[Opening Dataset excerpts section]

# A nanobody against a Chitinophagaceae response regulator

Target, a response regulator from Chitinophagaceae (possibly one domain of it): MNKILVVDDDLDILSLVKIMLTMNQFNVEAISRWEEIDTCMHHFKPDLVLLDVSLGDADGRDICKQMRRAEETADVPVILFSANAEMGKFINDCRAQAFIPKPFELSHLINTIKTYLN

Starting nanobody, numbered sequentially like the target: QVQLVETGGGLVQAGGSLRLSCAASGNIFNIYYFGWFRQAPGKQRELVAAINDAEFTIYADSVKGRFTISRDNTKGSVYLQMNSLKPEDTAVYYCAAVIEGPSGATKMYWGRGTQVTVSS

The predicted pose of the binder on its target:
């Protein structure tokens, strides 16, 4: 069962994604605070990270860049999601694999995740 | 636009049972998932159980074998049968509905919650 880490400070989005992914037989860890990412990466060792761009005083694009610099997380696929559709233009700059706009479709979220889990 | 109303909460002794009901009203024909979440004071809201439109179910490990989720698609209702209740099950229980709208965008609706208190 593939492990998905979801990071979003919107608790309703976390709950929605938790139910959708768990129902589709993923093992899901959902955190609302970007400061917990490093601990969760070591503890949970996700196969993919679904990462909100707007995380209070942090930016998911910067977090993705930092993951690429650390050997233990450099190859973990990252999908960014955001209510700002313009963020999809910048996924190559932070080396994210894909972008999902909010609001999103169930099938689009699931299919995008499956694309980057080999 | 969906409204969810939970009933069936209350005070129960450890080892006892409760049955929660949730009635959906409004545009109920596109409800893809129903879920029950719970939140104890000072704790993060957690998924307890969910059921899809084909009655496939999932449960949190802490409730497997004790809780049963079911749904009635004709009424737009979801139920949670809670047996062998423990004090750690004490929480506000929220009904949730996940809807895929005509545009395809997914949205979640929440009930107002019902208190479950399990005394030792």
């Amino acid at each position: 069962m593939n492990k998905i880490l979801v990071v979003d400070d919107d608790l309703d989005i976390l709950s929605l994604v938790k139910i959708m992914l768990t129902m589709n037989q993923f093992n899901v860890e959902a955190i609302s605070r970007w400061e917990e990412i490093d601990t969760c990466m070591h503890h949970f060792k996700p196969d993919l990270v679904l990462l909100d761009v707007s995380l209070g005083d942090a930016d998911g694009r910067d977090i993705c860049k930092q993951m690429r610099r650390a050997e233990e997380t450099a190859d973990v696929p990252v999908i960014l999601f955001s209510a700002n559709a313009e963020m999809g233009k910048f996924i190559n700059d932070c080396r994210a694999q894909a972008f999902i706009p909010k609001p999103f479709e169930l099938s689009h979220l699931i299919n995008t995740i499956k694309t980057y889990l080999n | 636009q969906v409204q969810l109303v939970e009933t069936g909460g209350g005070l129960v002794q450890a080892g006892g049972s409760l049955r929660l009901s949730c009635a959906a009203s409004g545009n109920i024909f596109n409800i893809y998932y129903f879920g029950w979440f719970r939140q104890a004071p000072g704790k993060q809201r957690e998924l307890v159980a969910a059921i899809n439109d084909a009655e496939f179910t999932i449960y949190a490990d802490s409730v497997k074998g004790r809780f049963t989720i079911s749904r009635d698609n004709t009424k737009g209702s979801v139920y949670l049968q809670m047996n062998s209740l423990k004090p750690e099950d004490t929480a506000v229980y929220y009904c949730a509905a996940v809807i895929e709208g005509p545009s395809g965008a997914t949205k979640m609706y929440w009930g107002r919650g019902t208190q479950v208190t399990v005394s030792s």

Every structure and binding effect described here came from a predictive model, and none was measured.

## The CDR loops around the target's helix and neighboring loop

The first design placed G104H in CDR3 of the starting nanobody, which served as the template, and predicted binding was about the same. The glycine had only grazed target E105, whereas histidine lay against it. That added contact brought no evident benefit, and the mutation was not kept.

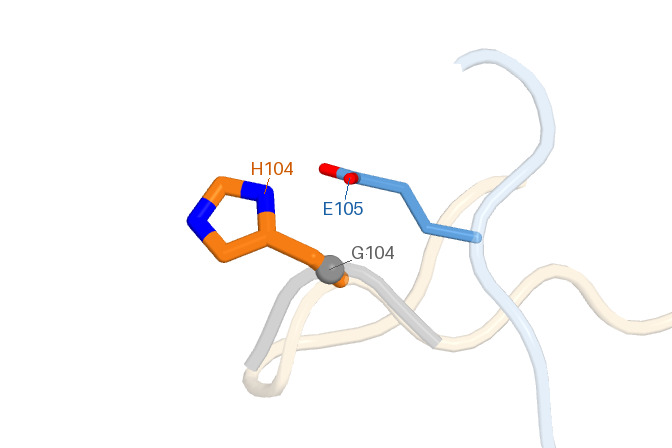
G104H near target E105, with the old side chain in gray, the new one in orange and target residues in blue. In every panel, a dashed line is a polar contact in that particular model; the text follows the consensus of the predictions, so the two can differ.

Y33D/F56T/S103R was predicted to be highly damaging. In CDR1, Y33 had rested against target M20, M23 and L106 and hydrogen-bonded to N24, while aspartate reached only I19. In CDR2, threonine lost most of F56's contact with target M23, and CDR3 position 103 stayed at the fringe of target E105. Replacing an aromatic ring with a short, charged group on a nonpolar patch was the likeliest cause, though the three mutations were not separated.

[Closing Dataset excerpts section]

About this task » Write out each line above containing "from".

Answer space »
Target, a response regulator from Chitinophagaceae (possibly one domain of it): MNKILVVDDDLDILSLVKIMLTMNQFNVEAISRWEEIDTCMHHFKPDLVLLDVSLGDADGRDICKQMRRAEETADVPVILFSANAEMGKFINDCRAQAFIPKPFELSHLINTIKTYLN
Every structure and binding effect described here came from a predictive model, and none was measured.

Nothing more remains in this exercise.